§ TRY IT
Only the lines containing the string "Round" are needed; copy all of them from the listing.

§ PROVIDED RECORDS

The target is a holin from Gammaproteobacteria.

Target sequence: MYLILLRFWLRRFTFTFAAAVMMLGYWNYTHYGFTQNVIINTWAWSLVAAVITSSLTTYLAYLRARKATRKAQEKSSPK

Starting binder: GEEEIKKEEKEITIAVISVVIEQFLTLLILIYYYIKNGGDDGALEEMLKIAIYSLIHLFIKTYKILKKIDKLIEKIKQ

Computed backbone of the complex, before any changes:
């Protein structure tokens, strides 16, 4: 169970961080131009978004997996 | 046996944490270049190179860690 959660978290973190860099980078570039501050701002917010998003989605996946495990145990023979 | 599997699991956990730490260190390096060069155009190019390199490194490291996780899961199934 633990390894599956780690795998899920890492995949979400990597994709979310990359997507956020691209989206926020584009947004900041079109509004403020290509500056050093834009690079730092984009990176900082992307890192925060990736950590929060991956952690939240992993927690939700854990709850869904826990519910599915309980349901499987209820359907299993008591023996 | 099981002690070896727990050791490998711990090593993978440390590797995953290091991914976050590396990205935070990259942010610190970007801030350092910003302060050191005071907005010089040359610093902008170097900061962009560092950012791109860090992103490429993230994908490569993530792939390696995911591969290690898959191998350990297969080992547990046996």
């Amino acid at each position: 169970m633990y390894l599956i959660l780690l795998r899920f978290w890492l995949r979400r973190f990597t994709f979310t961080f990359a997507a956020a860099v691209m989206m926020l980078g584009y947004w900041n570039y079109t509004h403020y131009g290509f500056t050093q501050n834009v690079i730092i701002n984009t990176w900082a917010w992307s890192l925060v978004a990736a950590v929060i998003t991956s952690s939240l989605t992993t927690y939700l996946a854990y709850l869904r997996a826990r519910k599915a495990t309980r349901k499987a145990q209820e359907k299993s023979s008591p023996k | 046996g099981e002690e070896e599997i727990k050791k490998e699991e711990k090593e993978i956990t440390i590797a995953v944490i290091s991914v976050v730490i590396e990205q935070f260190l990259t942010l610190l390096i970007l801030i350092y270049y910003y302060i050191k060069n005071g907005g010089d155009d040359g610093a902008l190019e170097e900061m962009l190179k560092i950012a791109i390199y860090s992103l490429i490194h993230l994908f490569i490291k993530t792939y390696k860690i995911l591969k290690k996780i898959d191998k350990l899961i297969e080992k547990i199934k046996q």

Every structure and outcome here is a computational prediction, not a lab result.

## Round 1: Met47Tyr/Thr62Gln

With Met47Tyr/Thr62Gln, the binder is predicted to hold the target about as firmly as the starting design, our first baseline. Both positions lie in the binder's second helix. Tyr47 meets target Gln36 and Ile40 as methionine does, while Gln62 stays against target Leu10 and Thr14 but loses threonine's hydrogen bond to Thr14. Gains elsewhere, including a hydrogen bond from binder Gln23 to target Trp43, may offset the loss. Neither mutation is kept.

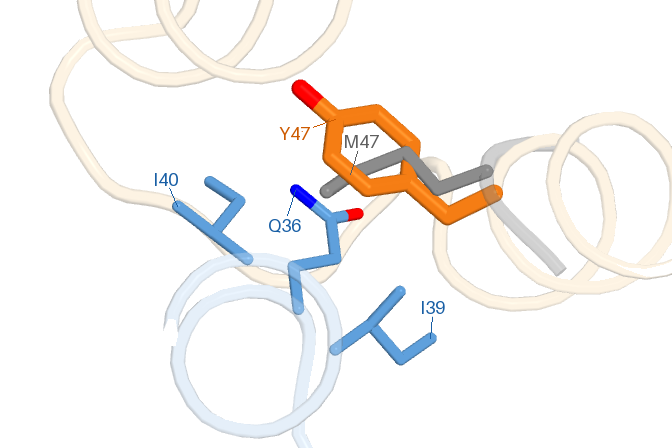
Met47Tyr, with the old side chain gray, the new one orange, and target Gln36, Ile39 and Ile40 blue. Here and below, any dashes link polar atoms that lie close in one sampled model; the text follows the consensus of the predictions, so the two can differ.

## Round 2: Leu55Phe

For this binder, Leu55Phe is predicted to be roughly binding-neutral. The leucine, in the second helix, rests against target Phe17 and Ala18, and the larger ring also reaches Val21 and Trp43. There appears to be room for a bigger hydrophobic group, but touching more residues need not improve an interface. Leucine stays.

§ RESULT FOR THIS TASK
## Round 1: Met47Tyr/Thr62Gln
## Round 2: Leu55Phe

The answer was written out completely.